**Brief**
Please copy each line of the records below that includes the word "sequence".

Dataset records
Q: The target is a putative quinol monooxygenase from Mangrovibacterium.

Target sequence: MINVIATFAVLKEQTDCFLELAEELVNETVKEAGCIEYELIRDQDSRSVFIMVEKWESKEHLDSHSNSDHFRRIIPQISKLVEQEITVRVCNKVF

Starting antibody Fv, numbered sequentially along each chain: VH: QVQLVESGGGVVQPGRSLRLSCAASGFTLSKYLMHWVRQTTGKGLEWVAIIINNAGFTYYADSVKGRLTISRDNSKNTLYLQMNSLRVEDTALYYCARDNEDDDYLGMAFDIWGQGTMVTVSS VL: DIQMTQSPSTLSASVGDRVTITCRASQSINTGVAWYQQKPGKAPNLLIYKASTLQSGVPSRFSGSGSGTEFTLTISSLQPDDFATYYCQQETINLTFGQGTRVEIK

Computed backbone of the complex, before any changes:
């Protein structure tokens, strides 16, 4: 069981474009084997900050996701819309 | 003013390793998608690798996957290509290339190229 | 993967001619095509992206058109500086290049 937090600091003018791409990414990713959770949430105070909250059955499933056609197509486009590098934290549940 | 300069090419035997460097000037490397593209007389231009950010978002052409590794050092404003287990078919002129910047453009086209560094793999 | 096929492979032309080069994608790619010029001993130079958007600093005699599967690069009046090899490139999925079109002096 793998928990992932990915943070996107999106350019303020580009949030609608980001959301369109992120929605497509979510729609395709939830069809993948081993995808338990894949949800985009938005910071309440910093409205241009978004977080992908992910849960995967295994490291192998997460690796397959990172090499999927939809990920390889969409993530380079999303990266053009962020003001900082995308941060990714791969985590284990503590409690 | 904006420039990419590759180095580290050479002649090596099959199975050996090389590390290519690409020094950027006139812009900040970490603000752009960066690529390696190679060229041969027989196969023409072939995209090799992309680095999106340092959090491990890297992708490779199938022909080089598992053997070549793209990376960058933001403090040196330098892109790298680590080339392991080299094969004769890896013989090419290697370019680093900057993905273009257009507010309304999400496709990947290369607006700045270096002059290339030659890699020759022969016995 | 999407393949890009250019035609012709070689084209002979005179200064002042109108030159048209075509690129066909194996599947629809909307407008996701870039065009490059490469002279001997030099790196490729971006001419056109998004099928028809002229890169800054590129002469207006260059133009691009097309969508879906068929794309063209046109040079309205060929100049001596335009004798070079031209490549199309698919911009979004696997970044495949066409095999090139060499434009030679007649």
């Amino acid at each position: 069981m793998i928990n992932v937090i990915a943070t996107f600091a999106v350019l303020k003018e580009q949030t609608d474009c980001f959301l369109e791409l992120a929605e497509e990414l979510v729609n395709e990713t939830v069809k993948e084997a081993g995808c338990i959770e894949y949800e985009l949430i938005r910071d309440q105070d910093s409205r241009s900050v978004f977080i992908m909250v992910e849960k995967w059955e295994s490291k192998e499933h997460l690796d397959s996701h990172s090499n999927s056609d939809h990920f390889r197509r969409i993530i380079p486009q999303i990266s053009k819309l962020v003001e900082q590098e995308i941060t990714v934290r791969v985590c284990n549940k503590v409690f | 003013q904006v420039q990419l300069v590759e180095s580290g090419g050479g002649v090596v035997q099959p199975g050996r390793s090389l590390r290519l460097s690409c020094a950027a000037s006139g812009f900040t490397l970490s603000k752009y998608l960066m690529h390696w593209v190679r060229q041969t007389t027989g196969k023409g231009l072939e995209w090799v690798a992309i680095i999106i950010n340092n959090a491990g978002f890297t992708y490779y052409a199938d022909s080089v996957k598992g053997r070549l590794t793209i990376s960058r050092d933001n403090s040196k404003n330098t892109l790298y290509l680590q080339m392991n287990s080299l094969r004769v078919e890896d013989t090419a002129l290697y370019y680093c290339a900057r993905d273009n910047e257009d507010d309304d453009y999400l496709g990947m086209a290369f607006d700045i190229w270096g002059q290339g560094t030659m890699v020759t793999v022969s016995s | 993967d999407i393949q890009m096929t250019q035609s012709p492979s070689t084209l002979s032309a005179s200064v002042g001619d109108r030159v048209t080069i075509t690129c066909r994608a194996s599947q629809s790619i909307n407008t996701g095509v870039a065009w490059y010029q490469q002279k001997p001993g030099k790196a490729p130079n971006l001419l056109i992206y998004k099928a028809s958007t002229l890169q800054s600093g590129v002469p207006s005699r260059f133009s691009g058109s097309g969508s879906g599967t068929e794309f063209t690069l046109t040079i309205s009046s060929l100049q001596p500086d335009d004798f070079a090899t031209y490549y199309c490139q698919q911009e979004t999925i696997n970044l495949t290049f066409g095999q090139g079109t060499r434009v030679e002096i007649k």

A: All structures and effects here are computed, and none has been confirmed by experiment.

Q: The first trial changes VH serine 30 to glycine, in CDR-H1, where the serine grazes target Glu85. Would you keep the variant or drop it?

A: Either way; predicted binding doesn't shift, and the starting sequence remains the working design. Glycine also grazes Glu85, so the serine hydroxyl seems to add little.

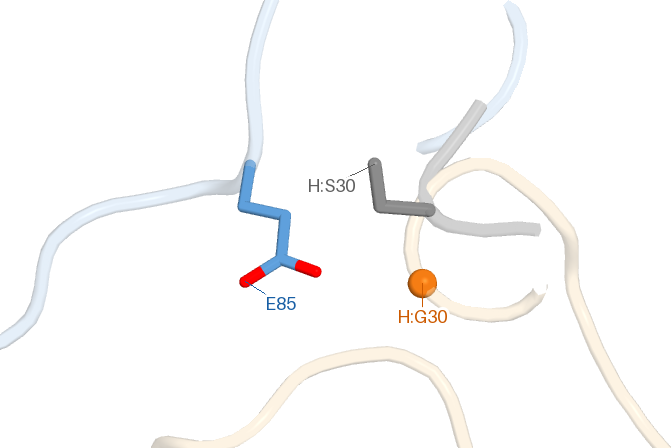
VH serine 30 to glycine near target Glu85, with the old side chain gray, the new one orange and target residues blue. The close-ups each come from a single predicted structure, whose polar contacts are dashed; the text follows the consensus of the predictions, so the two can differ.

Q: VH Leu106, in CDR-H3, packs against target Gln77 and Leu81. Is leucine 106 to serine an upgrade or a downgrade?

**Reply**
Target sequence: MINVIATFAVLKEQTDCFLELAEELVNETVKEAGCIEYELIRDQDSRSVFIMVEKWESKEHLDSHSNSDHFRRIIPQISKLVEQEITVRVCNKVF
A: Either way; predicted binding doesn't shift, and the starting sequence remains the working design. Glycine also grazes Glu85, so the serine hydroxyl seems to add little.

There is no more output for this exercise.